After the refreshing walk from Dasturi we reached the market and had breakfast of bhaji chapati and ussal-wada pav at Katkar's. Then continued to Harshu's place, which is a further 45 minutes walk. We had had only a few hours of sleep the previous night so we crashed when we reached. Got up and went to the glade just in time to catch the sunset.
Percy and the Gavankar residence
Going to the glade
yellowed grass
Percy and Harshu
Percy clicking the sunset
Wednesday, December 09, 2009
To Matheran (part II) : The broom seller and the cold drink stall
The broom seller
This woman was carrying that huge load of brooms on her head and a child in a sling. Her older kid walked alongside. They both were bare feet. The train track is treacherous on the feet - even with shoes on - with all the stones. She stopped by the cold drink stall for a rest. I guess buying a cold drink was out of question, but the company of people was better than sitting alone. Such is Irony. Such is life.
We have had limbu or kokum sherbat at this stall for a few years now.
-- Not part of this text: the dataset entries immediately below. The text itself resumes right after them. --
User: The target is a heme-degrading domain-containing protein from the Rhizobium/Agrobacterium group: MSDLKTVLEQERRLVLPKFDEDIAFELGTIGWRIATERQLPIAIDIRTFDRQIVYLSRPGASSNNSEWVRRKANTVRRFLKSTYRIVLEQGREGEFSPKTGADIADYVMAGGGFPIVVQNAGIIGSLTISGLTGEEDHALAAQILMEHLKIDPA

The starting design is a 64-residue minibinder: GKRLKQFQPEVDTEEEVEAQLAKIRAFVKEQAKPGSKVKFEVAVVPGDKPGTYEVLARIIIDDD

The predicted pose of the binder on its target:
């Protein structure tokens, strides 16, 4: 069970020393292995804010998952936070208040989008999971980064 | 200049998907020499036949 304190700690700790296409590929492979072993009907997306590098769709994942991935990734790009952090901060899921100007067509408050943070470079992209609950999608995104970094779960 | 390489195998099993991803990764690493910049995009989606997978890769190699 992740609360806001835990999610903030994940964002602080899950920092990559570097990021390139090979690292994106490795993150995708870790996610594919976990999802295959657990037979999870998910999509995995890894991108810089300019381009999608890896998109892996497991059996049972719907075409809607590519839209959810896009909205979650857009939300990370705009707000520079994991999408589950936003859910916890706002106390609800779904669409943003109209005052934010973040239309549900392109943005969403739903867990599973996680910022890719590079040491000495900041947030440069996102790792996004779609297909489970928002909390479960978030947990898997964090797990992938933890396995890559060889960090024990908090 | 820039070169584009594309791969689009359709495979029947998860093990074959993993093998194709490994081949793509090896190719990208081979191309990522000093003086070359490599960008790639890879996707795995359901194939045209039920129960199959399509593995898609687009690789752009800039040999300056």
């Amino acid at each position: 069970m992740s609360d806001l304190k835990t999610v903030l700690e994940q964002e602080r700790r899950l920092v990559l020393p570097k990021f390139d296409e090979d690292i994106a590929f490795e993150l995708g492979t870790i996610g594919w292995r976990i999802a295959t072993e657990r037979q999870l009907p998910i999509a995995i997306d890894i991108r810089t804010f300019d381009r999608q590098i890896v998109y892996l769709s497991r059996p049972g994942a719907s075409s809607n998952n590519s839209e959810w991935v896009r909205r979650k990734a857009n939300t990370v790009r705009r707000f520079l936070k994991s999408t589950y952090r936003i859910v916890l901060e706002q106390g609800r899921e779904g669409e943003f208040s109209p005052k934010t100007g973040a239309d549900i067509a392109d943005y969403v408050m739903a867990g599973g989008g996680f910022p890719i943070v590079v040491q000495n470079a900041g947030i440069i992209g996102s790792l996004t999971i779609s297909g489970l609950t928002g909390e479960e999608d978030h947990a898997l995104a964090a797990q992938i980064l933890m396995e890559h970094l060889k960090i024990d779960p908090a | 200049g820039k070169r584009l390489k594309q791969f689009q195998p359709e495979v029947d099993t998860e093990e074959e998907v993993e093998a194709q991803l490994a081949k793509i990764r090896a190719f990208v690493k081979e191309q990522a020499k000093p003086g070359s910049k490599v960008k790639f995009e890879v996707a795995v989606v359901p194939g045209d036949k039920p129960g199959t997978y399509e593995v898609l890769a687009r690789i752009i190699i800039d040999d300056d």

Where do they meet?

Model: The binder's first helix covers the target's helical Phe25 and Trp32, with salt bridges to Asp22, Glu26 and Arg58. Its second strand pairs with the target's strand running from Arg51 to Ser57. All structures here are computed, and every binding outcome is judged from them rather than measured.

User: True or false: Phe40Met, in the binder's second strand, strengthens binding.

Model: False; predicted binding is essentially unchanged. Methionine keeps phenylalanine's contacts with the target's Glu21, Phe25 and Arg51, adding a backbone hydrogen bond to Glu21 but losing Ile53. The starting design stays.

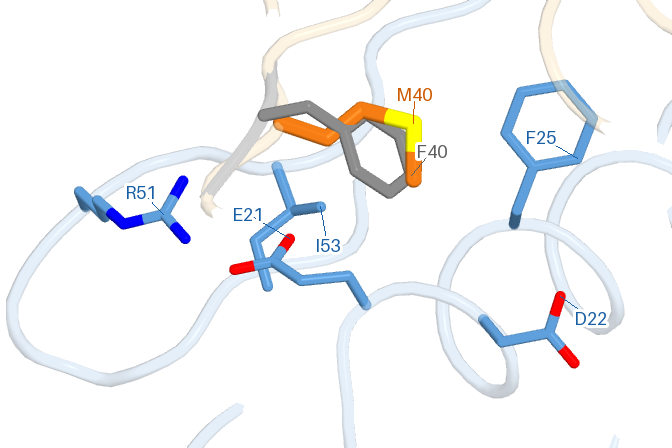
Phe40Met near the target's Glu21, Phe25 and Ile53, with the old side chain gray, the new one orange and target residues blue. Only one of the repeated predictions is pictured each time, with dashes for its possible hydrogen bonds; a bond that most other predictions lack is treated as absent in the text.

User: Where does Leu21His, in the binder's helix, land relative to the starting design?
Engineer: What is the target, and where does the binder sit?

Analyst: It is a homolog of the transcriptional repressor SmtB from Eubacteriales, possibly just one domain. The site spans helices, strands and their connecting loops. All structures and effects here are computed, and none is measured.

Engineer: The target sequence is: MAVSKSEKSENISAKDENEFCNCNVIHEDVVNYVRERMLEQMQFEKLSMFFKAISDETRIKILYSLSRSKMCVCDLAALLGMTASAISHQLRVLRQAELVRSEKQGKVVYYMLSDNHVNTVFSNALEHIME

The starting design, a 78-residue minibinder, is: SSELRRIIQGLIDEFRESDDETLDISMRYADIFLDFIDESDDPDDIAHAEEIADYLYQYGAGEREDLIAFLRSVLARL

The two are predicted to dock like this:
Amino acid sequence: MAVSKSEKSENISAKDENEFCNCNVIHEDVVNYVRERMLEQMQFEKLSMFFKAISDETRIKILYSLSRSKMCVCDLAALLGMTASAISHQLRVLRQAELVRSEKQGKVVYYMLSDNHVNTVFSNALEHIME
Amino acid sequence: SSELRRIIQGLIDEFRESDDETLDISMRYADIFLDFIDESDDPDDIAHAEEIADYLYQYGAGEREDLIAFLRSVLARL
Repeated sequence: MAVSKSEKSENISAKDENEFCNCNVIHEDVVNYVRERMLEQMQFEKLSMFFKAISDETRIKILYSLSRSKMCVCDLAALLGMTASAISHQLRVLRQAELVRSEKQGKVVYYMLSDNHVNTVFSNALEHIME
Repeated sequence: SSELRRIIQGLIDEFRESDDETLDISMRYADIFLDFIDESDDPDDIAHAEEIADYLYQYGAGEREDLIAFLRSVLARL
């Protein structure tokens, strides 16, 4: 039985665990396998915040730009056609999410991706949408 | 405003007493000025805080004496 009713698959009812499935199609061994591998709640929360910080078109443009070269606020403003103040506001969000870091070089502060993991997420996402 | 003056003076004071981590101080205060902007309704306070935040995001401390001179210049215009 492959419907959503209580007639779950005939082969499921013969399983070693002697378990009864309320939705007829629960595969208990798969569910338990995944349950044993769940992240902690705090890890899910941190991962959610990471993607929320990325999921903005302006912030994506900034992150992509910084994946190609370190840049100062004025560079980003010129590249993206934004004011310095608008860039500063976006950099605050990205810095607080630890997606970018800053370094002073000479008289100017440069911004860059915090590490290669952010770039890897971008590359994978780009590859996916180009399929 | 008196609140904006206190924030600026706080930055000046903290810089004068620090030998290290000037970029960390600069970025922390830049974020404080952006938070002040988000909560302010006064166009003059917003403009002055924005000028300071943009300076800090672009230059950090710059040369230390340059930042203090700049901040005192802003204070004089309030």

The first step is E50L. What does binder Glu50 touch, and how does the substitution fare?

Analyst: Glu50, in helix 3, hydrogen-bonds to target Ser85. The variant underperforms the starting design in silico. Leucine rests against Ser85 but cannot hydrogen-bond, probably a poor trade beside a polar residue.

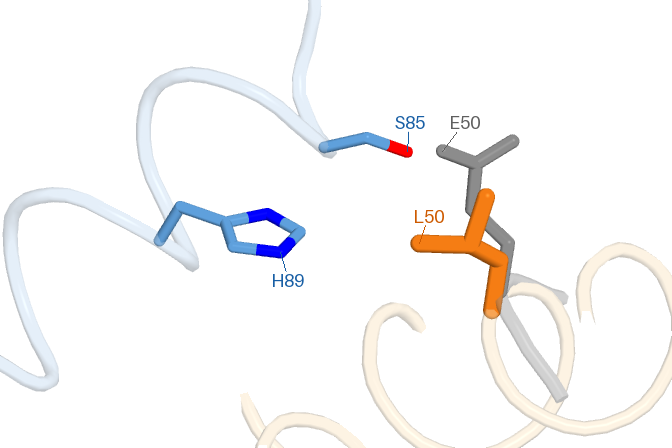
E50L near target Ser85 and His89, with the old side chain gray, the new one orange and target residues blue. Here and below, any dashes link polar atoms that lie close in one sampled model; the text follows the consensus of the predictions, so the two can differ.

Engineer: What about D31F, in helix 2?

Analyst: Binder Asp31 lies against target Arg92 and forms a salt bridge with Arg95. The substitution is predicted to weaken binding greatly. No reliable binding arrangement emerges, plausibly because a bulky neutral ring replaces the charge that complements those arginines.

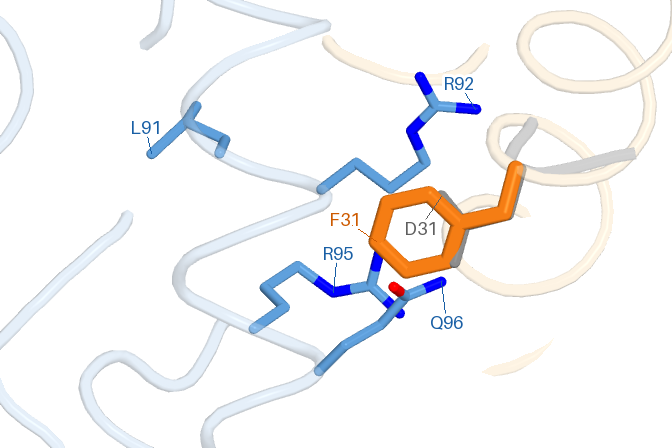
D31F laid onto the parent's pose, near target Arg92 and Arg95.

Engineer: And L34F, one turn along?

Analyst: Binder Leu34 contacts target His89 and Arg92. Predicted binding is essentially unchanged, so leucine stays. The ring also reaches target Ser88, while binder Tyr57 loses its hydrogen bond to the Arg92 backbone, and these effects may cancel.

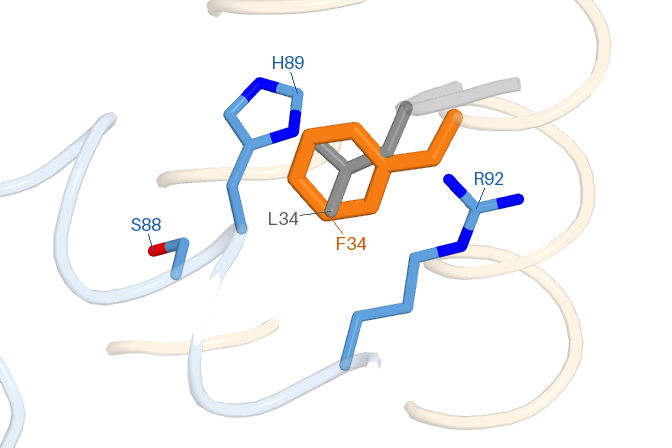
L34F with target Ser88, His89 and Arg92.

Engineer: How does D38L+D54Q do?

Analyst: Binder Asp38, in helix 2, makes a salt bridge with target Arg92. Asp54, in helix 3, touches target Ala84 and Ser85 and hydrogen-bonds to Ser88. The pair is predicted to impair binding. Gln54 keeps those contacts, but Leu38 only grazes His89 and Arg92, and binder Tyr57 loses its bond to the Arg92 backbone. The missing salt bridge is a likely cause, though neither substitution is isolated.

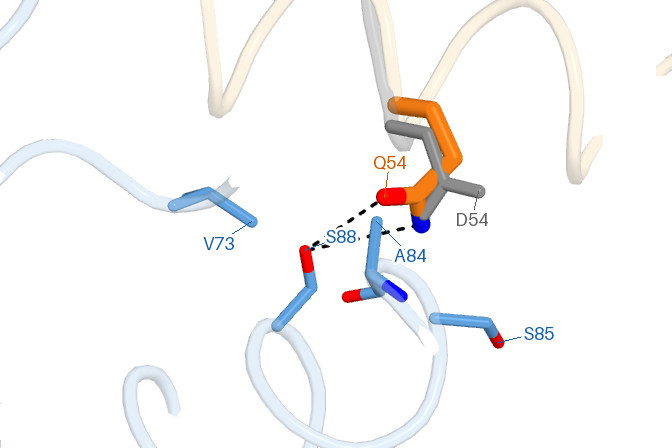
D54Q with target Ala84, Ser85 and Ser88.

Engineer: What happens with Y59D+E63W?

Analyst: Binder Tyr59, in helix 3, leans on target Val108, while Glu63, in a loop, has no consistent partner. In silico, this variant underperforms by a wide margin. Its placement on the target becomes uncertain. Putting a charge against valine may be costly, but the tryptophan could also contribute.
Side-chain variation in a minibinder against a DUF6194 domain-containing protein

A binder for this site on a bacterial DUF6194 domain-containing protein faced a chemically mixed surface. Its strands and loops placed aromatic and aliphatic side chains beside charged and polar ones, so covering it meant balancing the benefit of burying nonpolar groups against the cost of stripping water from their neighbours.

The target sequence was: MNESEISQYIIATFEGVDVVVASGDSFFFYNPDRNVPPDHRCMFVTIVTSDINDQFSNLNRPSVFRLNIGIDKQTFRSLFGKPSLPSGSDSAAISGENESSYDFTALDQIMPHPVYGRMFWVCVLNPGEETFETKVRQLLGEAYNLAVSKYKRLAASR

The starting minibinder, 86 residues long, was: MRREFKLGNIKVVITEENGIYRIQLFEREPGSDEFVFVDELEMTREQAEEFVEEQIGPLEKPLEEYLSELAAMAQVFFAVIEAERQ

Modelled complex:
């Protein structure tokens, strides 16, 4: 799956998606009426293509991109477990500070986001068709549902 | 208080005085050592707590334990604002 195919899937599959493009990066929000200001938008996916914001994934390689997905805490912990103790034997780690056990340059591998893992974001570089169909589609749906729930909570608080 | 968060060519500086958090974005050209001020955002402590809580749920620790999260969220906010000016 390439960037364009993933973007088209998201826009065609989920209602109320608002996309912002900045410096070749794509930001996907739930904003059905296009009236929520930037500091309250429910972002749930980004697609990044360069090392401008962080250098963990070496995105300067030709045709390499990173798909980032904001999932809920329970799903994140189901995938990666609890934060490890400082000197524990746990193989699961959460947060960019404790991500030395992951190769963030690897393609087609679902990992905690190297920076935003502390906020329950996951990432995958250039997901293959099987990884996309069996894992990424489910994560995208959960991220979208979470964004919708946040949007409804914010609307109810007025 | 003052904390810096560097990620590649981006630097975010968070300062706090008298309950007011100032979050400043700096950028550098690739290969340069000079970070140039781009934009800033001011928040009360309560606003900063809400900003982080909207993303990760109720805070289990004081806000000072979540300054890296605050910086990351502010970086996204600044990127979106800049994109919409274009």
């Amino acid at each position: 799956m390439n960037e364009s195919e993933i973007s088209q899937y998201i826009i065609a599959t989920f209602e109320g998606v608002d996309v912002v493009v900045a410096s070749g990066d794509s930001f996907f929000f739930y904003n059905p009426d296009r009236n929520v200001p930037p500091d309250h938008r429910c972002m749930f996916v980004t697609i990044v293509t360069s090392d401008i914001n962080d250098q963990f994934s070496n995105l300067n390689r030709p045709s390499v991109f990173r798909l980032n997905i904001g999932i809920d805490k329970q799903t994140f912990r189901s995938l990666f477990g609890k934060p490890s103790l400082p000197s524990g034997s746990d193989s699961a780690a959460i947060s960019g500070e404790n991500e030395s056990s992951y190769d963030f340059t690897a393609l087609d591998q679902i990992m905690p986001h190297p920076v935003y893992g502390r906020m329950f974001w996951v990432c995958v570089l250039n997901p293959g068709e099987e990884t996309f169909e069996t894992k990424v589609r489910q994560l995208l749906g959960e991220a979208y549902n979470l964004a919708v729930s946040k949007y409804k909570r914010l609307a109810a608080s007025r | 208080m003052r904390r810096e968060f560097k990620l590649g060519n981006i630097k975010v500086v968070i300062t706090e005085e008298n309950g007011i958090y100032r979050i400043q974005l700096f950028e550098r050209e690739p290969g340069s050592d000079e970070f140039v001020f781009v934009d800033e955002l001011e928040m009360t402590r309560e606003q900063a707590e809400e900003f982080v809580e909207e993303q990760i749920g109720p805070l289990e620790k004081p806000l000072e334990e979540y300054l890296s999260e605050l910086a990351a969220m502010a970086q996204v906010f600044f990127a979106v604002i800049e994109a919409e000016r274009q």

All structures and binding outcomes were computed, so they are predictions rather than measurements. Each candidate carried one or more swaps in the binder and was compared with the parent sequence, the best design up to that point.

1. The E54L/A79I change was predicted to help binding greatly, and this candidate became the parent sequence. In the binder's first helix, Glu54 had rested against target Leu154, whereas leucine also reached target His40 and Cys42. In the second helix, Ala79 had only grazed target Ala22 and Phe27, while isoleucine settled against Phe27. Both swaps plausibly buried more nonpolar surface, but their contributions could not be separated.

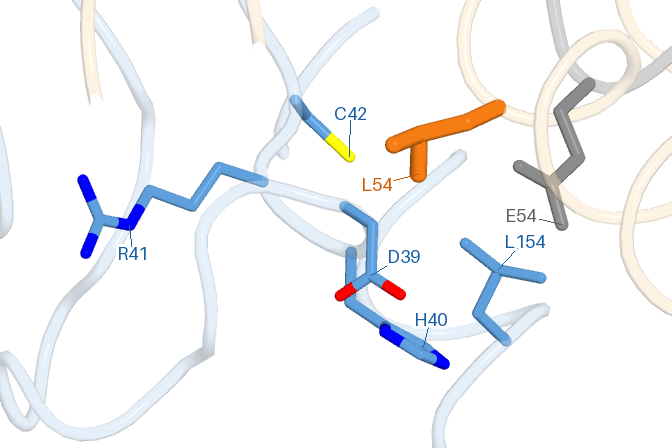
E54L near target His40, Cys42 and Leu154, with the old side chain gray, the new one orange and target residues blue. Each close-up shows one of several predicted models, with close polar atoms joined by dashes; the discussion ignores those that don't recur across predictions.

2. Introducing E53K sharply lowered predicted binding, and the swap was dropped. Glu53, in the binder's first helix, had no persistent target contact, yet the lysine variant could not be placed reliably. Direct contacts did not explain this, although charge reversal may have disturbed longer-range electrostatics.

He had started with just a table in a clearing next to the tracks. Slowly the place has transformed into a nice clean joint where people rest. The journey from Dasturi to the market takes about 45 minutes of pleasant walking. One can follow the road or one can hop onto the tracks and follow them from Aman Lodge station. Just before the stall, the track passes near the edge of the valley and you have a fantastic view of Garbett point.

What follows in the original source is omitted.